'''
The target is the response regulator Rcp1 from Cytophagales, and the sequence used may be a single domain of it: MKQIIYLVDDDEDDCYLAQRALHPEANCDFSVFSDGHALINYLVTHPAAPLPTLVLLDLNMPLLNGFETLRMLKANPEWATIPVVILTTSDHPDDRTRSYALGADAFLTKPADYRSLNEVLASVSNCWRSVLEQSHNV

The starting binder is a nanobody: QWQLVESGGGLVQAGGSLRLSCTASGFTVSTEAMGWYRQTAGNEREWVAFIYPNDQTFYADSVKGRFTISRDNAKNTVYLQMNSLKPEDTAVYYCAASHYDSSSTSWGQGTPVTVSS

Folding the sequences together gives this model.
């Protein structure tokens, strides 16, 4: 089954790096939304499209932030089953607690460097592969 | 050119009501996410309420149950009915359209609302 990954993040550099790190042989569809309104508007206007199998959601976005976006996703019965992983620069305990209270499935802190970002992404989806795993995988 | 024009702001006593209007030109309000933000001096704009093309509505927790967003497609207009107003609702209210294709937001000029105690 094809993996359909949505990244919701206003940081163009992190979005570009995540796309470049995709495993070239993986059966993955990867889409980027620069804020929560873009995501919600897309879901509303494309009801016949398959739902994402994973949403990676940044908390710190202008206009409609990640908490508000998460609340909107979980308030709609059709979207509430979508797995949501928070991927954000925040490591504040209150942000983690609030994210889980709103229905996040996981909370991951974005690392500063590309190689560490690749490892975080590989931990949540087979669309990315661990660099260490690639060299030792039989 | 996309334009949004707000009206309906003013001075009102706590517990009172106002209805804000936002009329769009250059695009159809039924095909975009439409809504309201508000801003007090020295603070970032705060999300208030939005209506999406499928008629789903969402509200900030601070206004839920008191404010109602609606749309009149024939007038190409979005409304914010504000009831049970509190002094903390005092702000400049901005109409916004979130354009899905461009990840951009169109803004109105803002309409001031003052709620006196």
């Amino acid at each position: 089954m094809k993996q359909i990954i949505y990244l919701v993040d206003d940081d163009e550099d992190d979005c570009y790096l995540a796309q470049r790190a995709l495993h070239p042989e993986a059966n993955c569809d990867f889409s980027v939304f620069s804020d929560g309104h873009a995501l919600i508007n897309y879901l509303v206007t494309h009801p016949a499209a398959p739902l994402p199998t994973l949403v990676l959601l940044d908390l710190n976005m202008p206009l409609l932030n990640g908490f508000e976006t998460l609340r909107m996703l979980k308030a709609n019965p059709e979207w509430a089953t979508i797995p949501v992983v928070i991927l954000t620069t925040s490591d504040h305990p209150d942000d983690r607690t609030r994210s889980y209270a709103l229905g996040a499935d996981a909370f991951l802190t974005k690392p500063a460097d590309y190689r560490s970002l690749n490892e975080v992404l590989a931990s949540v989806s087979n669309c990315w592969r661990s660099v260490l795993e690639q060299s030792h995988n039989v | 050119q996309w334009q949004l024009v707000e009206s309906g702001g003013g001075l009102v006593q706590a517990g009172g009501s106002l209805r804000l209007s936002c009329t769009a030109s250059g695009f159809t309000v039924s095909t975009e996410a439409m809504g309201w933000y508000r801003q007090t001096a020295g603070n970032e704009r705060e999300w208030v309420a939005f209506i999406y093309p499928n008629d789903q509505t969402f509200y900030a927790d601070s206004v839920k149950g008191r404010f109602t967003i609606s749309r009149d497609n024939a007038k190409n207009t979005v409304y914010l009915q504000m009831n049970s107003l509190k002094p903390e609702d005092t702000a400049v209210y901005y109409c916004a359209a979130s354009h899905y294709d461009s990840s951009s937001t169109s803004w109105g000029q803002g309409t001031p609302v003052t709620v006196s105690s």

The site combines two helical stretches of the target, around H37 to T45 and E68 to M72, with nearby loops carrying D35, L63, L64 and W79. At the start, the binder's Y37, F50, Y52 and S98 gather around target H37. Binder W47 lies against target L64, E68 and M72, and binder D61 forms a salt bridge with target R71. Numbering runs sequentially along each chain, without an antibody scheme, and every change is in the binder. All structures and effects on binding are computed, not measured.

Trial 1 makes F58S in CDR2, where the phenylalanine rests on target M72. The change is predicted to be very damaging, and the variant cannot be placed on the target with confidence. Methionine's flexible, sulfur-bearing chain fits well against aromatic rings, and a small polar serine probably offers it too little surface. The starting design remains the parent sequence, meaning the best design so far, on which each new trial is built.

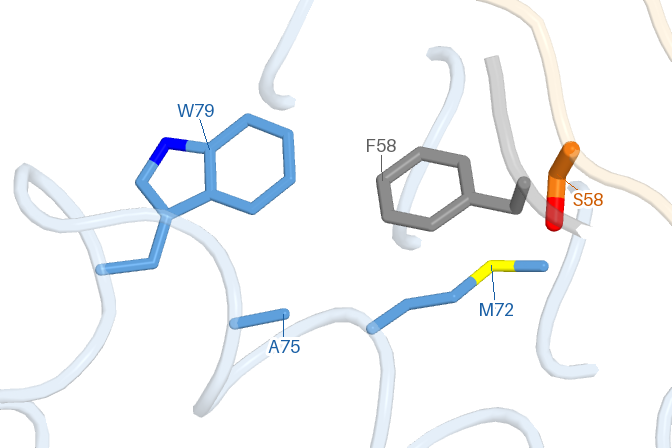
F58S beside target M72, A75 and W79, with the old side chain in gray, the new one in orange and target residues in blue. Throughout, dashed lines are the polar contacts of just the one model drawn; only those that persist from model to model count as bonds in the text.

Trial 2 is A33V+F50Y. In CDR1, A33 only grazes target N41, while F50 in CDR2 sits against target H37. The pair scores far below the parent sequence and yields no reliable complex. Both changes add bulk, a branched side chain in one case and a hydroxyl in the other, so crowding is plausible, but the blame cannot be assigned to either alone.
'''
» Instructions for the task
Look above for the line with "The site combines", then print it and each line after it down to and including the line with "F58S beside target". Leave out the pictures and keep the wording exact.

» Output below
The site combines two helical stretches of the target, around H37 to T45 and E68 to M72, with nearby loops carrying D35, L63, L64 and W79. At the start, the binder's Y37, F50, Y52 and S98 gather around target H37. Binder W47 lies against target L64, E68 and M72, and binder D61 forms a salt bridge with target R71. Numbering runs sequentially along each chain, without an antibody scheme, and every change is in the binder. All structures and effects on binding are computed, not measured.

Trial 1 makes F58S in CDR2, where the phenylalanine rests on target M72. The change is predicted to be very damaging, and the variant cannot be placed on the target with confidence. Methionine's flexible, sulfur-bearing chain fits well against aromatic rings, and a small polar serine probably offers it too little surface. The starting design remains the parent sequence, meaning the best design so far, on which each new trial is built.

F58S beside target M72, A75 and W79, with the old side chain in gray, the new one in orange and target residues in blue. Throughout, dashed lines are the polar contacts of just the one model drawn; only those that persist from model to model count as bonds in the text.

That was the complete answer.